During 1931 and 1932, while the volume was in its final stages, Gamble returned to China for his fourth and last sojourn. Once again, despite the apparent successes of Chiang Kai-shek's regime in uniting the country under his Kuomintang leadership, the outlook was bleak. A Japanese coup d'etat in Manchuria led to the fall of the China-leaning regime there and the virtual consolidation of Japanese power. Japanese armed attacks on Shanghai resulted in immense Chinese sacrifices of life, of both troops and civilians. Sidney Gamble concentrated on working on details of the rural reforms being attempted at Dingxian and on pondering the social and cultural effects of various well-meaning programs. Over the following years, this final visit to China led to three more remarkable studies.

Because of the exigencies of Gamble's own career, family, and the outbreak of World War II, Ting Hsien: A North China Rural Community did not appear until 1954. It was a rich and complex study, dealing with family, government, budgets, taxes, irrigation, farm operation, and the local industries in over four hundred rural families. The book included, though less persuasively and prominently than in the earlier urban volumes, a supplement of photographs of local faces, customs, and technology that enriched the study as a whole. In this volume Gamble revealed his endless intellectual curiosity by including a series of literal translations and summaries of the local dramas that gave such life to rural culture. At their most vivid, passages from this book showed a fresh vision of local political self-consciousness among the Chinese.

temple pilgrim

Temple pilgrim

In 1963, when Gamble was seventy-three years old, he published a much broader study of northern rural China, detailed analyses of no less than eleven village communities which he entitled North China Villages. Again, the statistical information was full, the narrative lucid and informed, and the small supplement of photographs profoundly effective in its resonance and range: unforgettable were the naked boys and their hogs outside a village shrine; the woman traveler being pushed across country in a wheelbarrow by a tattered coolie; and an old temple pilgrim so deeply lined and worn that in her face one is tempted to read the whole history of China since Gamble's first visit in 1908, imprinted as on a mariner's chart.

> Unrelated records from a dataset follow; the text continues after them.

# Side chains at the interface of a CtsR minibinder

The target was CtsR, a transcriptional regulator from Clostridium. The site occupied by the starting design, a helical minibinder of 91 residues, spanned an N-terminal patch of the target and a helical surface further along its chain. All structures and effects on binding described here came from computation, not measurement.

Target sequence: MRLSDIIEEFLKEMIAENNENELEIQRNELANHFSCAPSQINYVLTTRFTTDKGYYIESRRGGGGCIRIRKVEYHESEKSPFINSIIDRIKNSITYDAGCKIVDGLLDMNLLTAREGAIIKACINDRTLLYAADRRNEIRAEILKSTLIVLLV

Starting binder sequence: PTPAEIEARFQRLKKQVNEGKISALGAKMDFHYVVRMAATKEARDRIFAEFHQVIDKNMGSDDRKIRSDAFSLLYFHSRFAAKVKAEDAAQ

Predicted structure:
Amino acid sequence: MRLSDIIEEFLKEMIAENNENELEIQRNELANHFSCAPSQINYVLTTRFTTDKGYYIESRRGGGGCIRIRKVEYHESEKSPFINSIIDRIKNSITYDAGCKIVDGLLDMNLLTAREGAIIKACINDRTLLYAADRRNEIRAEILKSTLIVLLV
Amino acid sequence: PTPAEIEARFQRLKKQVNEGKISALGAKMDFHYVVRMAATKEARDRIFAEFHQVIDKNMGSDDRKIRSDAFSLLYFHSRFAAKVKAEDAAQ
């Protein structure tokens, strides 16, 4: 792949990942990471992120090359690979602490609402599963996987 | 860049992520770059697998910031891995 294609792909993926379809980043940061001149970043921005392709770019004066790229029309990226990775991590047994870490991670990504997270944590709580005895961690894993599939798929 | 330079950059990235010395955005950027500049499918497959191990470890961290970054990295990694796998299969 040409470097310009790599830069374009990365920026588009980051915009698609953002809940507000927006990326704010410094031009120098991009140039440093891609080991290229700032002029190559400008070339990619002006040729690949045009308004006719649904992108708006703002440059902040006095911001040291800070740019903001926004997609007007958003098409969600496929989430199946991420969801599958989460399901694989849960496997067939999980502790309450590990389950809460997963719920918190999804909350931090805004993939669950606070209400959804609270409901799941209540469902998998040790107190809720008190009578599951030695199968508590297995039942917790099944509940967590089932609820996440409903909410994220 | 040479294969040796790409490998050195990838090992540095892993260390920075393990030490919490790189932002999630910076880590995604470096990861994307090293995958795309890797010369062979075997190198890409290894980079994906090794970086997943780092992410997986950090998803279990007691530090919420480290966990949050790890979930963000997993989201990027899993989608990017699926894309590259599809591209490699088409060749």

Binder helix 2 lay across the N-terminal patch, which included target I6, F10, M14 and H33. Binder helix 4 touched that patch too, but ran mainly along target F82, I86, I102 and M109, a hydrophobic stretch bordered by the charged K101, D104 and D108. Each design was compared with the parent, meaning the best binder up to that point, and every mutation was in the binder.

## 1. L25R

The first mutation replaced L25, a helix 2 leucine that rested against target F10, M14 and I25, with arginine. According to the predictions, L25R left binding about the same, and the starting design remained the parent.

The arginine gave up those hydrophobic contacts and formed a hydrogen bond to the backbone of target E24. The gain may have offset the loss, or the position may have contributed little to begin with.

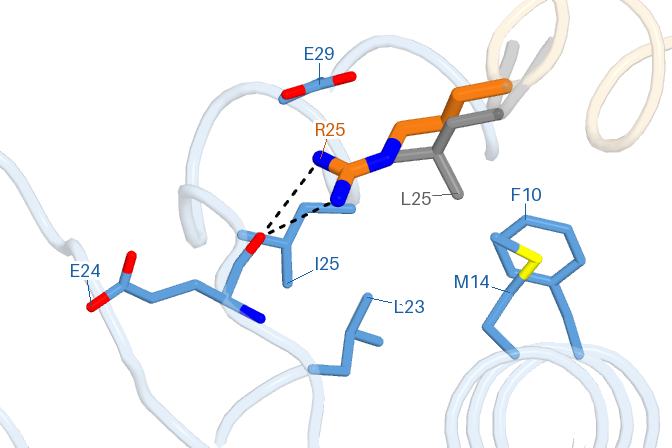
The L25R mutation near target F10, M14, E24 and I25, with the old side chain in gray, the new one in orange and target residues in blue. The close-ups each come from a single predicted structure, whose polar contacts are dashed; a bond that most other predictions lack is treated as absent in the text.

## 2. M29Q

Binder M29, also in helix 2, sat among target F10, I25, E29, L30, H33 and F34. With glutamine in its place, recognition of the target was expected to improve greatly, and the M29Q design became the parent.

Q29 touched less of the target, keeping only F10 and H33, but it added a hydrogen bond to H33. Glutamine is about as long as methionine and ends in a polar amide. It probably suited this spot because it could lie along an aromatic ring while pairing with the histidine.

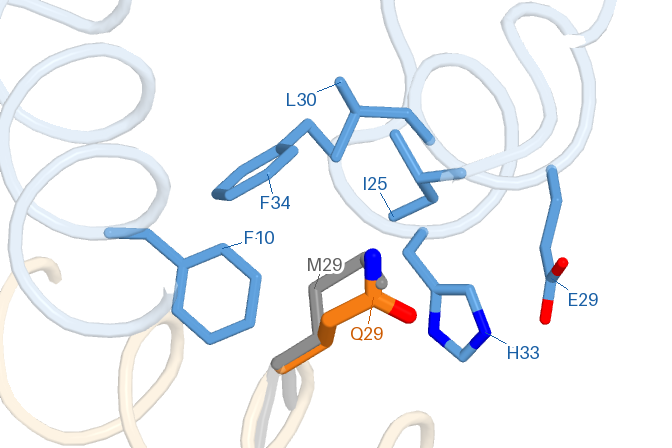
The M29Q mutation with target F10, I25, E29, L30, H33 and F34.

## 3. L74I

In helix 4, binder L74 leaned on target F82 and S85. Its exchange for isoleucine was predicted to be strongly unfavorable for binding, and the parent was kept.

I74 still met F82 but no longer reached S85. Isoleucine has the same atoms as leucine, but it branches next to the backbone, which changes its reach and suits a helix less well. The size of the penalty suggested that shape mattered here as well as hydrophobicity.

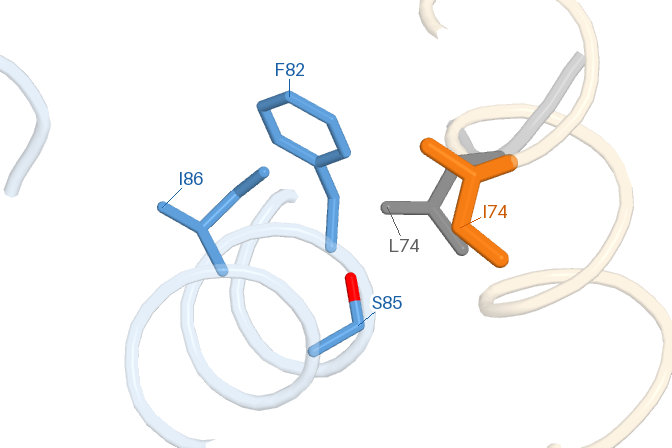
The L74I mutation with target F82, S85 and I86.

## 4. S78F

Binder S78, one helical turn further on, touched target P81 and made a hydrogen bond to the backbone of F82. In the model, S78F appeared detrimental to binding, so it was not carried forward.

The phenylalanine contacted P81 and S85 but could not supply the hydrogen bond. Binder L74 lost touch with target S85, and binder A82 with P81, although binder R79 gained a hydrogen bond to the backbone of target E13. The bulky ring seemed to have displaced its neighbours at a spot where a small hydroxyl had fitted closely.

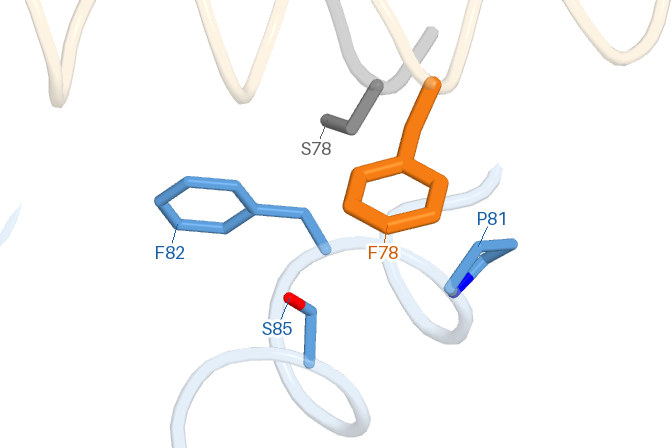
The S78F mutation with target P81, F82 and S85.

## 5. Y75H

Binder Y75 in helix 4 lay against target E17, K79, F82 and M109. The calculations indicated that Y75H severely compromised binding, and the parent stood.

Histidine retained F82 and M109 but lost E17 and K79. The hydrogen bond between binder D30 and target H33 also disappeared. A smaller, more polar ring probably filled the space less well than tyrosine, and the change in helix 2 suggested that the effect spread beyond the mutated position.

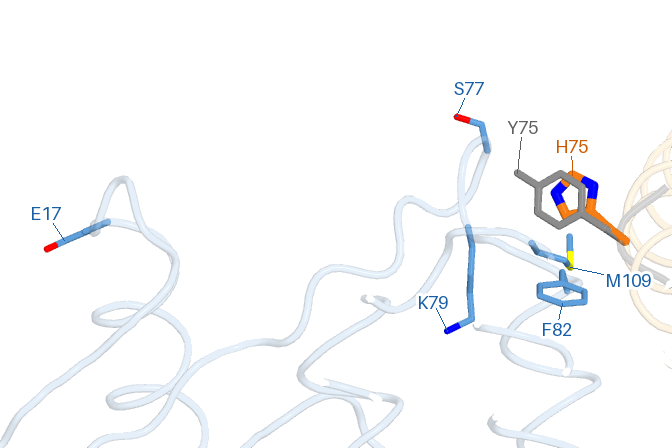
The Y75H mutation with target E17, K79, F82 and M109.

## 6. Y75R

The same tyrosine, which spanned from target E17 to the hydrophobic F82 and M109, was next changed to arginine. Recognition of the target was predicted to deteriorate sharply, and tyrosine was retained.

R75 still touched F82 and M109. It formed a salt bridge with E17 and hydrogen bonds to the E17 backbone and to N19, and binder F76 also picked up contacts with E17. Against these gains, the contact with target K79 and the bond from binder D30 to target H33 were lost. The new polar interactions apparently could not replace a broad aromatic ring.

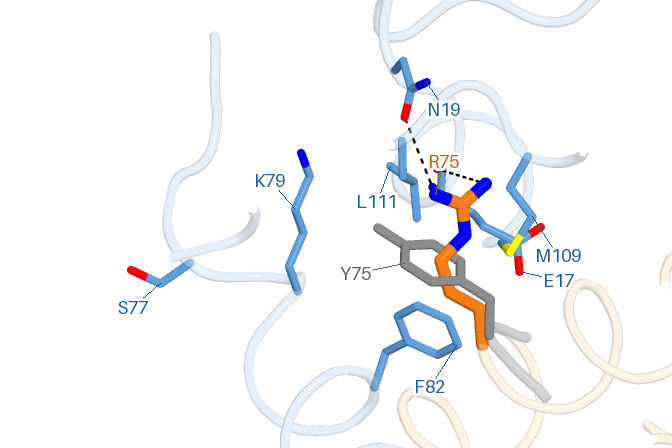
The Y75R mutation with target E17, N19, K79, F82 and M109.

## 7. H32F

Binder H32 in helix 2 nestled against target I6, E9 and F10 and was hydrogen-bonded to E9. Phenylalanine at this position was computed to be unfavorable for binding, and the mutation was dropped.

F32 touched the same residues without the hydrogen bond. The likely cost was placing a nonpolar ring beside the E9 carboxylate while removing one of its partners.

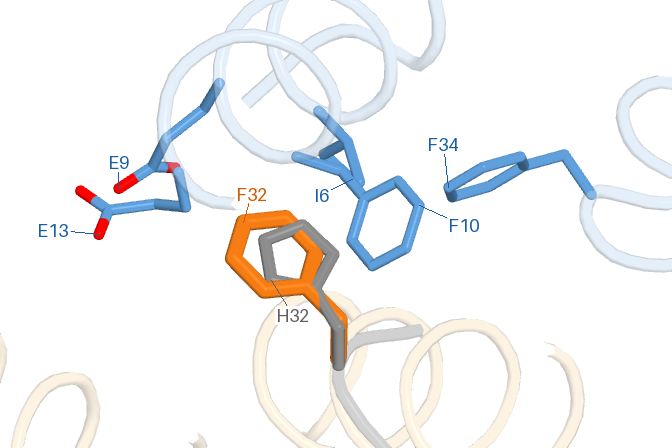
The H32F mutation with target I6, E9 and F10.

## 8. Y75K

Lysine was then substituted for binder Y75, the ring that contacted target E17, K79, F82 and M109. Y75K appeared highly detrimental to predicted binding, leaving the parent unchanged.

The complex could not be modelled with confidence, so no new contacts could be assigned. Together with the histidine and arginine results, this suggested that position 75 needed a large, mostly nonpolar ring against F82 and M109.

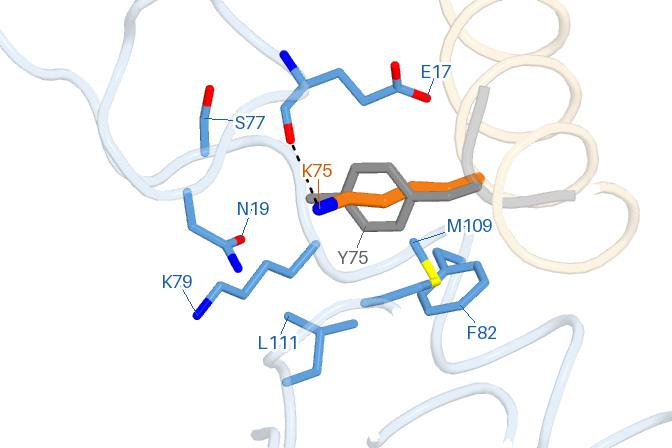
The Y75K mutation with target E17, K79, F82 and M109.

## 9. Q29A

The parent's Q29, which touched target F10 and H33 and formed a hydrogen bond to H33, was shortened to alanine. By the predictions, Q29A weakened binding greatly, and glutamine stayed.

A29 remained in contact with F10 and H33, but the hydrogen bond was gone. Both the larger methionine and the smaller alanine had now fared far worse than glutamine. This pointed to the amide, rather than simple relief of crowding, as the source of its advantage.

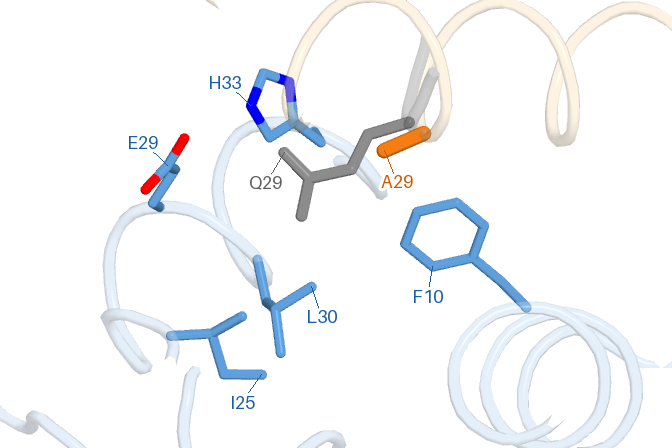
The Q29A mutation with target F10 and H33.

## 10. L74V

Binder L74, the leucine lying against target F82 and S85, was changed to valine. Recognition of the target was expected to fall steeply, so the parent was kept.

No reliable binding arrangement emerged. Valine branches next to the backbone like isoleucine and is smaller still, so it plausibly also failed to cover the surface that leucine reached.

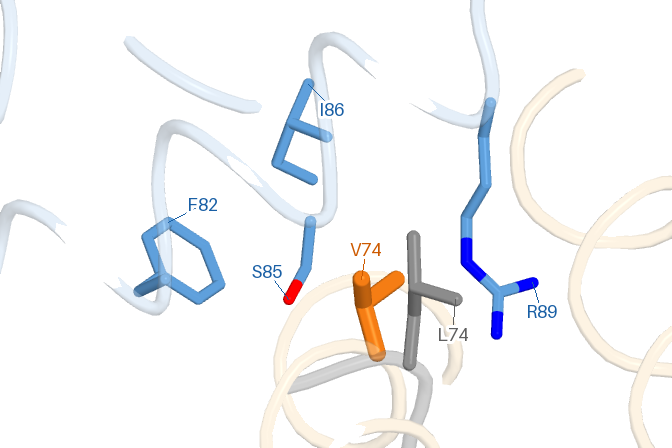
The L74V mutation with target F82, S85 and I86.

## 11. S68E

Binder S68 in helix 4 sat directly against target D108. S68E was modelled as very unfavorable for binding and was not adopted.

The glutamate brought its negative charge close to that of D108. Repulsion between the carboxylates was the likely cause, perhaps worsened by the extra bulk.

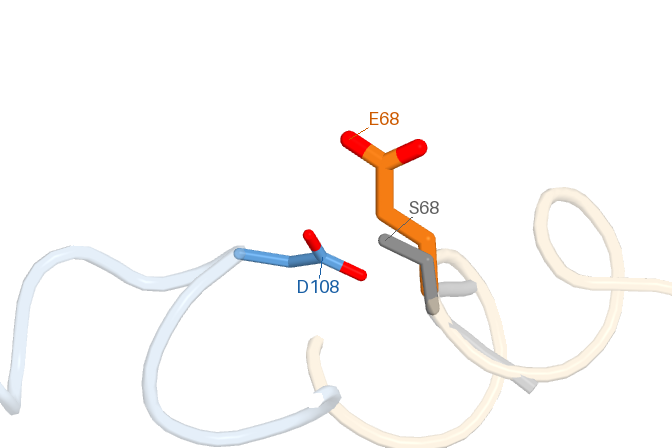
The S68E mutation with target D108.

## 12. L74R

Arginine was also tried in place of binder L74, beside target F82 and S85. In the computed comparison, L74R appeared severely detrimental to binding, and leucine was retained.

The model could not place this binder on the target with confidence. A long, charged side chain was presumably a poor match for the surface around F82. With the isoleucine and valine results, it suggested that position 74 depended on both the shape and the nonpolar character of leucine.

Gamble died in 1968 leaving behind his widow, four children and ten—now twelve—grandchildren, along with his four remarkable books. A fifth book, building on elements already presented in the third, was published posthumously in 1970 under the title Chinese Village Plays from the Ting Hsien Region. It remains an important addition to our knowledge of traditional Chinese folk culture.

Sidney D. Gamble's findings were open-minded, clear-headed, methodologically intelligent (though not always beyond criticism by scholars of different views), startlingly imaginative and—when presented in photographic form—vigorously ebullient, unsentimental, and starkly, yet never cruelly, illustrative of the deep and real suffering that lay at the heart of China's long revolution.